### What you will do
Pull every line from the records that has the word "grazes" in it.

*** Opening Material provided ***

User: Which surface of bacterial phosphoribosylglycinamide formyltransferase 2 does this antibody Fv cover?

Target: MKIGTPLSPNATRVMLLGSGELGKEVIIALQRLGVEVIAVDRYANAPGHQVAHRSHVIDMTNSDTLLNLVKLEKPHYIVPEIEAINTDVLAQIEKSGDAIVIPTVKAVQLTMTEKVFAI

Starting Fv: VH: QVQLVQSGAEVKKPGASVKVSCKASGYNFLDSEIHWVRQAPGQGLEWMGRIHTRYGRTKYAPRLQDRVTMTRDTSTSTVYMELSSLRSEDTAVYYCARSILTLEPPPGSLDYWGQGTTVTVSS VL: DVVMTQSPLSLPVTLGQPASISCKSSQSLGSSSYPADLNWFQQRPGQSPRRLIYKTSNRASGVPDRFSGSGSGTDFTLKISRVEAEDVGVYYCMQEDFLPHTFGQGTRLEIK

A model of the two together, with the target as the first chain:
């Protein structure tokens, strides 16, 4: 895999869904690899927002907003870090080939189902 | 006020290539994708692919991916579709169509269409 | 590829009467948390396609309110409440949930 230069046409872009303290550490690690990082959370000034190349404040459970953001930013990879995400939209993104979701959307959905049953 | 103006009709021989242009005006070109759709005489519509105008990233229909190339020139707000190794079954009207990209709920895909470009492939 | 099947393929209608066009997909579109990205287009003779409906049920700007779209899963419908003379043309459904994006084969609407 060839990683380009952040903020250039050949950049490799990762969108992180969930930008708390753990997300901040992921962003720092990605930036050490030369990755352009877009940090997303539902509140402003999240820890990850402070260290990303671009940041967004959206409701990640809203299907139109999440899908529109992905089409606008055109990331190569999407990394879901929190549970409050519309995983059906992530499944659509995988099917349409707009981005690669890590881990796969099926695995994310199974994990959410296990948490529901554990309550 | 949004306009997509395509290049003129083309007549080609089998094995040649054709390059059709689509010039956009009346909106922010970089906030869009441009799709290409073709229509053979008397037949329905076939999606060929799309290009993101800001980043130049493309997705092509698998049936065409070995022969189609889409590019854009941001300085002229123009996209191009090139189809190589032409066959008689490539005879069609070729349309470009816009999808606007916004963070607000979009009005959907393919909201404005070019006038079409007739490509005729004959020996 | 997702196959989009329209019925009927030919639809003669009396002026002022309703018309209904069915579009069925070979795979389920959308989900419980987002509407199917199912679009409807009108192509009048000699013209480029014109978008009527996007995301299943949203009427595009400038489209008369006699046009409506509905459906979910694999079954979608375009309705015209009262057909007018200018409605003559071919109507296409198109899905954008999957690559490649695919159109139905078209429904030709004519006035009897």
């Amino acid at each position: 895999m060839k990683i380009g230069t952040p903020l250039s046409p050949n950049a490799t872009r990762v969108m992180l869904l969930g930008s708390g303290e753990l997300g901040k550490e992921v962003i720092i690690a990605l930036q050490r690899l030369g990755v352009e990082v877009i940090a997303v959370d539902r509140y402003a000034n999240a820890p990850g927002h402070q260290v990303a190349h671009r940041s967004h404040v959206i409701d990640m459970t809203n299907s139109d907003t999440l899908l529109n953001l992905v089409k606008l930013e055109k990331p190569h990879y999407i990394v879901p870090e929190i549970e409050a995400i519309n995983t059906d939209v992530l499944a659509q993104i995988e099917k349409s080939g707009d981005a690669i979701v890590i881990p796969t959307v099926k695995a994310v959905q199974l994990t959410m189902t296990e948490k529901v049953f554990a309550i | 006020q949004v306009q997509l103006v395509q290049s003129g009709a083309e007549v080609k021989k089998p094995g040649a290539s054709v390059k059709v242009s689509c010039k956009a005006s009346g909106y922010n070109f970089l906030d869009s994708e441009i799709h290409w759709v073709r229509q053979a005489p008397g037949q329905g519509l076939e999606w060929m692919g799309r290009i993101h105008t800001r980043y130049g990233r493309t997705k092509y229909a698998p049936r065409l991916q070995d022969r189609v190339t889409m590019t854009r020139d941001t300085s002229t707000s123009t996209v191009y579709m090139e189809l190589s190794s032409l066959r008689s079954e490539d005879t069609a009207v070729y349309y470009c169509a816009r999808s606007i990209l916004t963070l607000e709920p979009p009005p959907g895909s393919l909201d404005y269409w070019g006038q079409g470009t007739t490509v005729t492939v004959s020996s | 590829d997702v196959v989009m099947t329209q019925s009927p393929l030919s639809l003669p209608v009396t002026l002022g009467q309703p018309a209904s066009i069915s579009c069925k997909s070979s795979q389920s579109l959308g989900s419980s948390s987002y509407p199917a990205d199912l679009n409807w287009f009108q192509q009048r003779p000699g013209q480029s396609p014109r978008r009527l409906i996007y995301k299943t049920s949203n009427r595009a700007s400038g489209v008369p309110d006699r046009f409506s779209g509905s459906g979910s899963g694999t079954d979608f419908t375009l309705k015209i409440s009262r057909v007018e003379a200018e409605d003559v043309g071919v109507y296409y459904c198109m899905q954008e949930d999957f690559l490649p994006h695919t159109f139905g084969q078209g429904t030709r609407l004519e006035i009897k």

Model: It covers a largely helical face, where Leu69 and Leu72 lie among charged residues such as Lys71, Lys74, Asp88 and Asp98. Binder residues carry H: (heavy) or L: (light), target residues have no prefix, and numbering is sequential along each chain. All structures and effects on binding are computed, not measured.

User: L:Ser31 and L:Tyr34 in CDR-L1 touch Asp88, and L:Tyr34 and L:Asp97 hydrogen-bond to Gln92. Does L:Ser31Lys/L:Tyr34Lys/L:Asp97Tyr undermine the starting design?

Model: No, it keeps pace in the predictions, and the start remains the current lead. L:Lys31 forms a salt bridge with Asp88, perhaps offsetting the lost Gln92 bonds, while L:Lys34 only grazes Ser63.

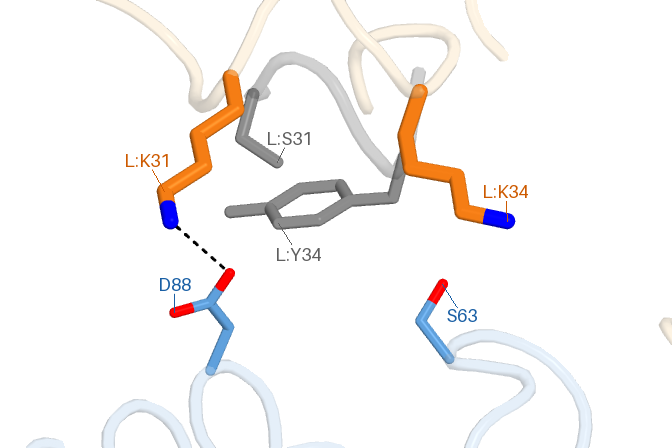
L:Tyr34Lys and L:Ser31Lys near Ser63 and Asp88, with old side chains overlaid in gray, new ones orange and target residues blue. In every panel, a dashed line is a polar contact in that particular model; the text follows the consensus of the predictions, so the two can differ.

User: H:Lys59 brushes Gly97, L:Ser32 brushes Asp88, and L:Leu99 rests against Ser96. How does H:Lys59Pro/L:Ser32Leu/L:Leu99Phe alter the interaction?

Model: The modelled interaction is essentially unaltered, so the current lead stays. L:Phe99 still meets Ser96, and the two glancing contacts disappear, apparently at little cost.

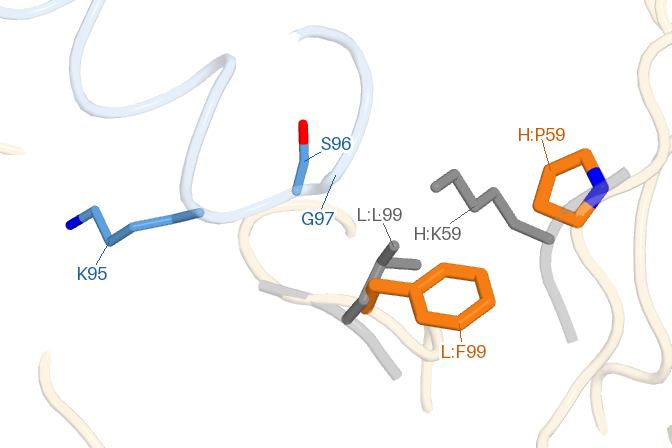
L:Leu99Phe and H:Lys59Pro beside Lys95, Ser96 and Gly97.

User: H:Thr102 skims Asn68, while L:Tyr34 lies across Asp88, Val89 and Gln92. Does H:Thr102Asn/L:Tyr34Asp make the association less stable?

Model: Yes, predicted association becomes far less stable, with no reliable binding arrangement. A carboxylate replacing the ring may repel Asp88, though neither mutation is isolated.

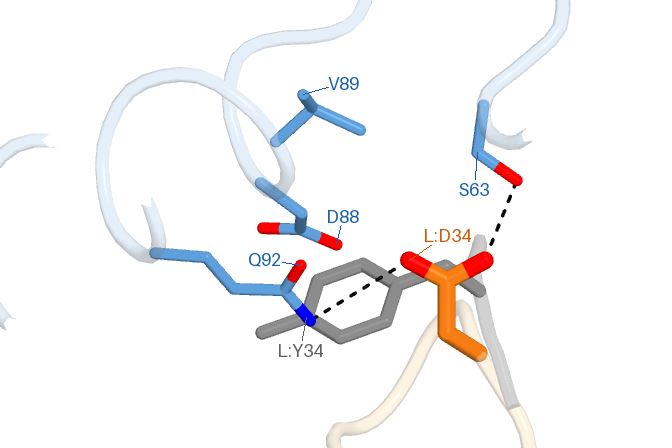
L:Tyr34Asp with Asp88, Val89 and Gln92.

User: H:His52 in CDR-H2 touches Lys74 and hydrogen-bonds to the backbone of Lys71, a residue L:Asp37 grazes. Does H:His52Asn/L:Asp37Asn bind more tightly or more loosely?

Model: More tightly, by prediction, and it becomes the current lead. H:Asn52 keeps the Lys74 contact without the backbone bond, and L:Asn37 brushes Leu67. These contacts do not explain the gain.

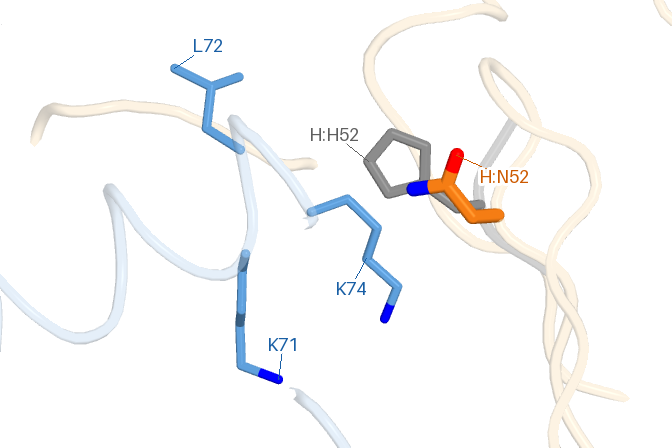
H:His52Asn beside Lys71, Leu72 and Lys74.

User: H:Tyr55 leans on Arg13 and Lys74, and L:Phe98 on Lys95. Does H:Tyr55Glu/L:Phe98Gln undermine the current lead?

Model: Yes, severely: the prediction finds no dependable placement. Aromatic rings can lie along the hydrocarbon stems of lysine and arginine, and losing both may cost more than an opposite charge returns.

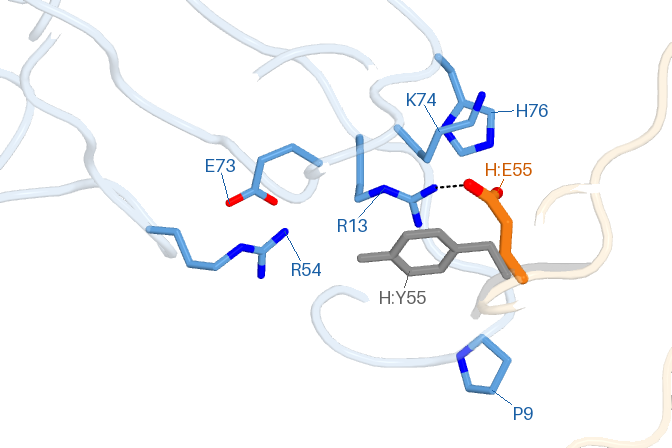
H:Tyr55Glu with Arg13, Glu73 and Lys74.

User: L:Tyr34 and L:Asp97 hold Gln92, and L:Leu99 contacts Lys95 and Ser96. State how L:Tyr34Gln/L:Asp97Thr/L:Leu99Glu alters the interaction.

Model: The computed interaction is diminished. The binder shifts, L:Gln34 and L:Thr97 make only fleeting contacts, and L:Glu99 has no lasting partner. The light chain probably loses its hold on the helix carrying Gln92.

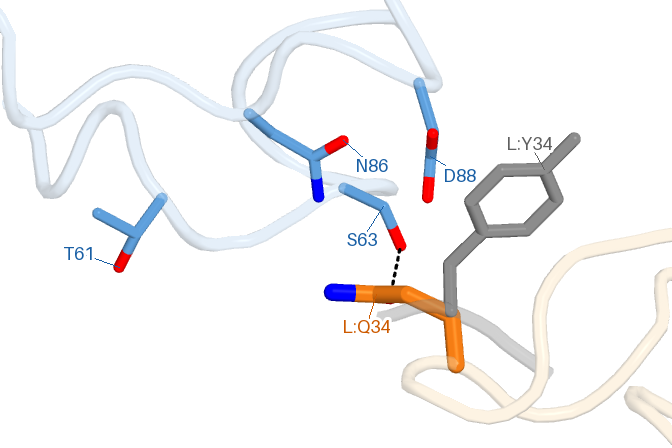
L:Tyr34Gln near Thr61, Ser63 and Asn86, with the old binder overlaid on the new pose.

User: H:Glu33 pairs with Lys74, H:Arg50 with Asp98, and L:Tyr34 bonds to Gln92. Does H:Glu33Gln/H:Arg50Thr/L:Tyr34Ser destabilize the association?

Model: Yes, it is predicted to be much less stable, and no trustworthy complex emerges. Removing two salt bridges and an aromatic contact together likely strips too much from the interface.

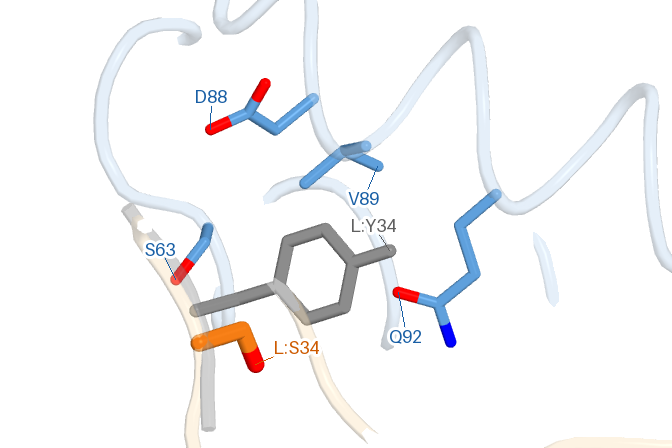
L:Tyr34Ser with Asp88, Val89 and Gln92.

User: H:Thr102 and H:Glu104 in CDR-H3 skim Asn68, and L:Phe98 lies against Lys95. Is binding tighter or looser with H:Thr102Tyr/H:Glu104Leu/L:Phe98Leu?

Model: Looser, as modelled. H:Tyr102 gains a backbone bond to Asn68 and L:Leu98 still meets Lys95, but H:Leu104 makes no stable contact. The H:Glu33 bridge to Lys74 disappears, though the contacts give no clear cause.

*** Closing Material provided ***

### Output
Model: No, it keeps pace in the predictions, and the start remains the current lead. L:Lys31 forms a salt bridge with Asp88, perhaps offsetting the lost Gln92 bonds, while L:Lys34 only grazes Ser63.
User: H:His52 in CDR-H2 touches Lys74 and hydrogen-bonds to the backbone of Lys71, a residue L:Asp37 grazes. Does H:His52Asn/L:Asp37Asn bind more tightly or more loosely?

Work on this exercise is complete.